The Center for Computational and Systems Pathology will be a hub for the development of new diagnostic, predictive, and prognostic tests, Mount Sinai executives say. It will partner with Mount Sinai-based “Precise Medical Diagnostics,” known as Precise MD, which has been under development for more than three years by a team of physicians, scientists, mathematicians, engineers and programmers.

Carlos Cordon-Cardo, MD, PhD, will oversee the new center, located at Mount Sinai St. Luke’s, and will continue his role as Chair of the Department of Pathology at the Mount Sinai Health System and Professor of Pathology, Genetics and Genomic Sciences, and Oncological Sciences at the Icahn School of Medicine. Gerardo Fernandez, MD, Associate Professor of Pathology, and Genetics and Genomic Sciences at the Icahn School of Medicine at Mount Sinai, will be the Center’s Medical Director. He will work closely with Michael Donovan, MD, PhD, Research Professor of Pathology at the Icahn School of Medicine, and Jack Zeineh, MD, Director of Technology for Precise MD.

“Our goal is to provide a precise mathematical approach to classifying and treating disease, which will assist our clinicians with information for effective patient care and health management,” says Carlos Cordon-Cardo, who will oversee the new center, located at Mount Sinai St. Luke’s. “By refining diagnoses, we can save patients from unnecessary treatments.”

Precise MD is developing new approaches to characterizing an individual’s cancer by combining multiple data sources and analyzing them with mathematical algorithms, offering a more sophisticated alternative to standard approaches. For example, Precise MD is developing an approach intended to improve on the Gleason score, a grading system that has been used since the 1960s to establish the prognosis for a prostate cancer and guide the patient’s treatment options.

“We’re characterizing tumors based on the combination of their architectural patterns and biomarkers,” says Gerardo Fernandez, MD, the new center’s medical director. “Computer vision analysis, leveraging multispectral fluorescence microscopic imaging, enables us to see what the human eye cannot.”

In its initial phase this summer, Precise MD will complete a test used for patients who have had prostatectomies at Mount Sinai Health System, to help determine which of them are more likely to have a recurrence of cancer and may need additional treatment such as chemotherapy.
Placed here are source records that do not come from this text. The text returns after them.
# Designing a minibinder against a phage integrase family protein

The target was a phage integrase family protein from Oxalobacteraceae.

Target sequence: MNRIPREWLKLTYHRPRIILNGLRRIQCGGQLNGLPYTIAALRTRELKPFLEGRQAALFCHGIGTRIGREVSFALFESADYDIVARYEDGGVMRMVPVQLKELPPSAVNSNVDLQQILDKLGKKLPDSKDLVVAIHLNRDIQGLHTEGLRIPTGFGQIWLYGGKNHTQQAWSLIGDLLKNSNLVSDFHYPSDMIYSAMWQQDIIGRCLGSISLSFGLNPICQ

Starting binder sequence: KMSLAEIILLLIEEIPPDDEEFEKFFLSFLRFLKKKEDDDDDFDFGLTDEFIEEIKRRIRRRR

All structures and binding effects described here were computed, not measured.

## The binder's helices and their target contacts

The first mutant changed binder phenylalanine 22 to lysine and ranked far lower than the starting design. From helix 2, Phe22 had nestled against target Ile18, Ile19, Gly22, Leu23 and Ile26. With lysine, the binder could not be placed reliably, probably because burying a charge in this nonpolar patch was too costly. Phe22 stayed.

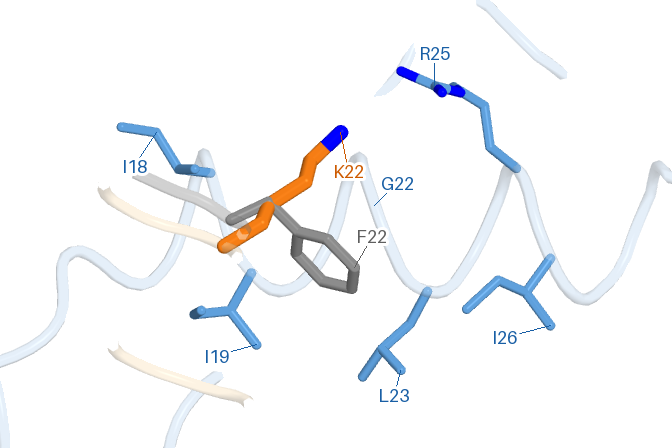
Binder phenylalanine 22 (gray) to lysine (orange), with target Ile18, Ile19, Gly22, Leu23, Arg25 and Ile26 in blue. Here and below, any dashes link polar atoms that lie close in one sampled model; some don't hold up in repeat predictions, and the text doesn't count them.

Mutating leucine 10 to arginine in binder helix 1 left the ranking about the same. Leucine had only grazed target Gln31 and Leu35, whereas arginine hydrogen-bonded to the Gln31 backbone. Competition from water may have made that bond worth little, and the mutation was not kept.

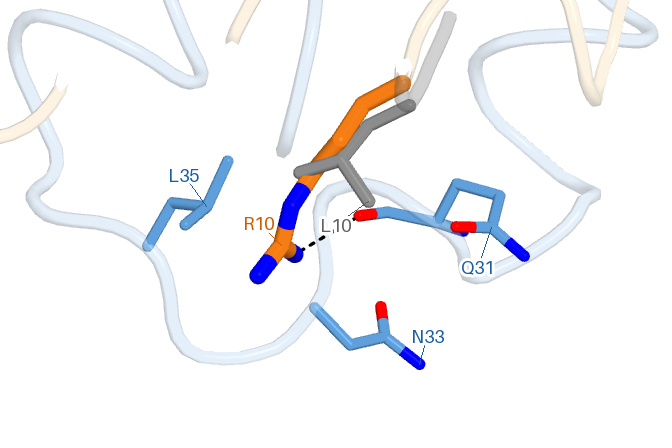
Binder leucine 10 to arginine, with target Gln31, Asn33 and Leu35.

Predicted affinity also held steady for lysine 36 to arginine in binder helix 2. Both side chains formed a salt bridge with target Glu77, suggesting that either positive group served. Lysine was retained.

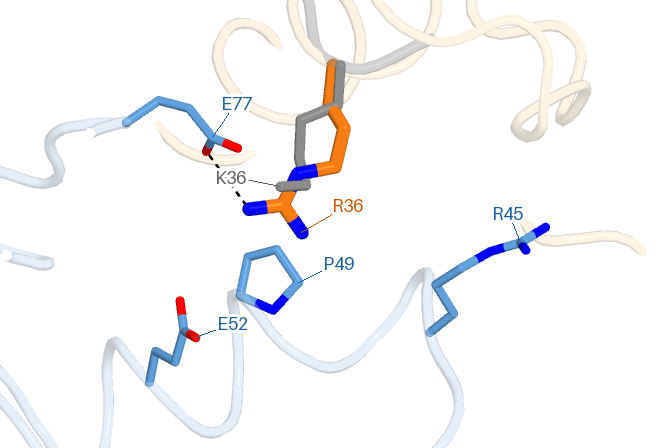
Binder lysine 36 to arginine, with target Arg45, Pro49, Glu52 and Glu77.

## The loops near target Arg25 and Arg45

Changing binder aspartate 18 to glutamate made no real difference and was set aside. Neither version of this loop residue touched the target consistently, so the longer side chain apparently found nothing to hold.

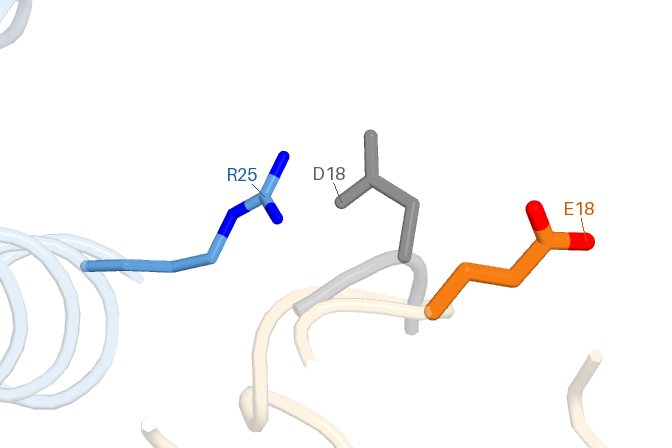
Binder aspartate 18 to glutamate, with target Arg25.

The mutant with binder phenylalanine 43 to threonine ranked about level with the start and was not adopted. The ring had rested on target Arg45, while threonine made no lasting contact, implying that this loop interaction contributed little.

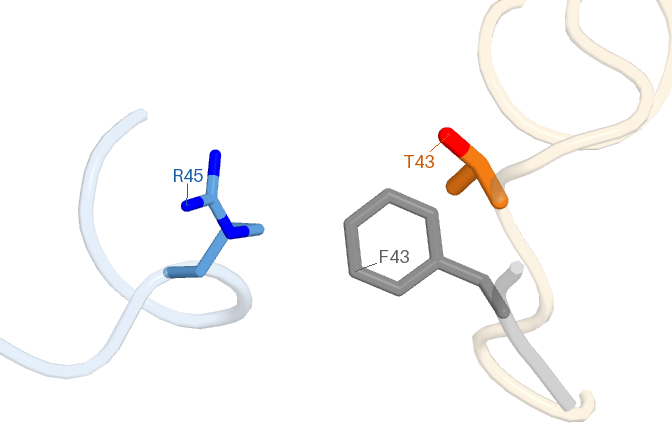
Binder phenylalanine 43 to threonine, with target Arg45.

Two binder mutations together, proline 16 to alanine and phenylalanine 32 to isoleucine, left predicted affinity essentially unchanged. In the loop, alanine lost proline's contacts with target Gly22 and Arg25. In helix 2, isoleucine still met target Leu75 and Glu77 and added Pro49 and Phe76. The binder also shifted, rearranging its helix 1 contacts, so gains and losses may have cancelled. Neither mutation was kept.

In 2017, other efforts are expected to yield additional novel computer vision and machine learning tools to better characterize breast cancer. The organization says that the Center for Computational and Systems Pathology and the Precise MD platform could eventually be used to characterize any number of disease states, including melanoma, lung, and colon cancers as well as chronic inflammatory conditions, such as inflammatory bowel disease.